→ What you are asked to do:
Examine each line of the data. Copy those that contain the string "design".

Stored items from a collection
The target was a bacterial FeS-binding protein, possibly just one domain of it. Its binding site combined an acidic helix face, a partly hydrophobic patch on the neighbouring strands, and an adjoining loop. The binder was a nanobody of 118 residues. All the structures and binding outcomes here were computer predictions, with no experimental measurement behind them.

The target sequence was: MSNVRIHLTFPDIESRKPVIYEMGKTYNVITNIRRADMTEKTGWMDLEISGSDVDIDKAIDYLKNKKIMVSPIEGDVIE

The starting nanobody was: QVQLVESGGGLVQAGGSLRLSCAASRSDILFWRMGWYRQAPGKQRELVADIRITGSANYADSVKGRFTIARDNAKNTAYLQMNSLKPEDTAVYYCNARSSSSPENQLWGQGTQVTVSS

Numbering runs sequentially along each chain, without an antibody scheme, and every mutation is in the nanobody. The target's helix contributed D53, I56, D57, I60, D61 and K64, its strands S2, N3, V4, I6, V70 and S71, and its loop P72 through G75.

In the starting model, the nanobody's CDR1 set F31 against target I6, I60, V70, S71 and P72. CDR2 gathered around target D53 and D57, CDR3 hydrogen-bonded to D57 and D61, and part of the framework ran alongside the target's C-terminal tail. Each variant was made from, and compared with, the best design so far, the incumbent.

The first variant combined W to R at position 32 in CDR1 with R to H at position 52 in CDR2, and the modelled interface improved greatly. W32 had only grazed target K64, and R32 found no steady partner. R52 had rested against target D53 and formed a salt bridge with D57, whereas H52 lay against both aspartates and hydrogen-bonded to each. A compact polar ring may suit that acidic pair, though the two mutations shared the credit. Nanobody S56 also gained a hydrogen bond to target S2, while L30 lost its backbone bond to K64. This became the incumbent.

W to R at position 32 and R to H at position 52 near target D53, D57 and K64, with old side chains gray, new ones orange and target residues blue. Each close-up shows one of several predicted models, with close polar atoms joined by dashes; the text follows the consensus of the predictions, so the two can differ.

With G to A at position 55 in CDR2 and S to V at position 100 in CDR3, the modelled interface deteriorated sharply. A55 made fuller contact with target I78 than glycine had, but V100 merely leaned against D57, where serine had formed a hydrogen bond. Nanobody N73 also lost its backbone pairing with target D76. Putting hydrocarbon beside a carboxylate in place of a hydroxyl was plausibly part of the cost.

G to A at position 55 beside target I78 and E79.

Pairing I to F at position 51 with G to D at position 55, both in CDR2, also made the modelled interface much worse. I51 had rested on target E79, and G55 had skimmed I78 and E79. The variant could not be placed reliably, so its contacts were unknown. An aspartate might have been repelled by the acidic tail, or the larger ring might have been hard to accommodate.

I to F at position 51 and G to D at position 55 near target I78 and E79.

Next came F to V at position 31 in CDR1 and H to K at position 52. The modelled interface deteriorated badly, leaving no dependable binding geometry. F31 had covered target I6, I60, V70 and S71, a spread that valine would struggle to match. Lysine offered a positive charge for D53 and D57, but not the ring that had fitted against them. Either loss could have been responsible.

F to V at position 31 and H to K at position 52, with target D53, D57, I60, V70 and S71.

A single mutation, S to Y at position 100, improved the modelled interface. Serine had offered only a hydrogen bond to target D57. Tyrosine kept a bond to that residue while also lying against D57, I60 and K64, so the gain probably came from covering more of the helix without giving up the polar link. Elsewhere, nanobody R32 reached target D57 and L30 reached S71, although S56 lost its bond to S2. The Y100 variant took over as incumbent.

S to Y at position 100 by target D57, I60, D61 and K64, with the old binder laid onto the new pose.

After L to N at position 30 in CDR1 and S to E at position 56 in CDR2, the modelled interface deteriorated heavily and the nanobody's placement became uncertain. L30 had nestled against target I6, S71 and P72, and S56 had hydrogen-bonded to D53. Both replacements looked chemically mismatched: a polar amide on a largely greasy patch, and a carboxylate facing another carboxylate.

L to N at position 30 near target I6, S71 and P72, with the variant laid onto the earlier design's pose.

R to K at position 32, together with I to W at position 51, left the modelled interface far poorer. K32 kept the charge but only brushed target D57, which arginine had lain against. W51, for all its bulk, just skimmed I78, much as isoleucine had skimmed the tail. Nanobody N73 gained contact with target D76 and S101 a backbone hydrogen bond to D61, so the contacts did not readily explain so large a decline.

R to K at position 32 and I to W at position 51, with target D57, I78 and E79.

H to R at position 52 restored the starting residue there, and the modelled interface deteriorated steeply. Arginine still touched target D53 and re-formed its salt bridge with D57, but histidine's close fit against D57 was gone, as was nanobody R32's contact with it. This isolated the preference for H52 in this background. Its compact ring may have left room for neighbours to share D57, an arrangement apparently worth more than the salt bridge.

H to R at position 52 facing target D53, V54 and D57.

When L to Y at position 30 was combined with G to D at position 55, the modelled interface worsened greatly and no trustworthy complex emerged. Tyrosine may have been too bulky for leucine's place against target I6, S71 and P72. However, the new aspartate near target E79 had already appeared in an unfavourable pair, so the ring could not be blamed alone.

→ Solved problem:
In the starting model, the nanobody's CDR1 set F31 against target I6, I60, V70, S71 and P72. CDR2 gathered around target D53 and D57, CDR3 hydrogen-bonded to D57 and D61, and part of the framework ran alongside the target's C-terminal tail. Each variant was made from, and compared with, the best design so far, the incumbent.
L to N at position 30 near target I6, S71 and P72, with the variant laid onto the earlier design's pose.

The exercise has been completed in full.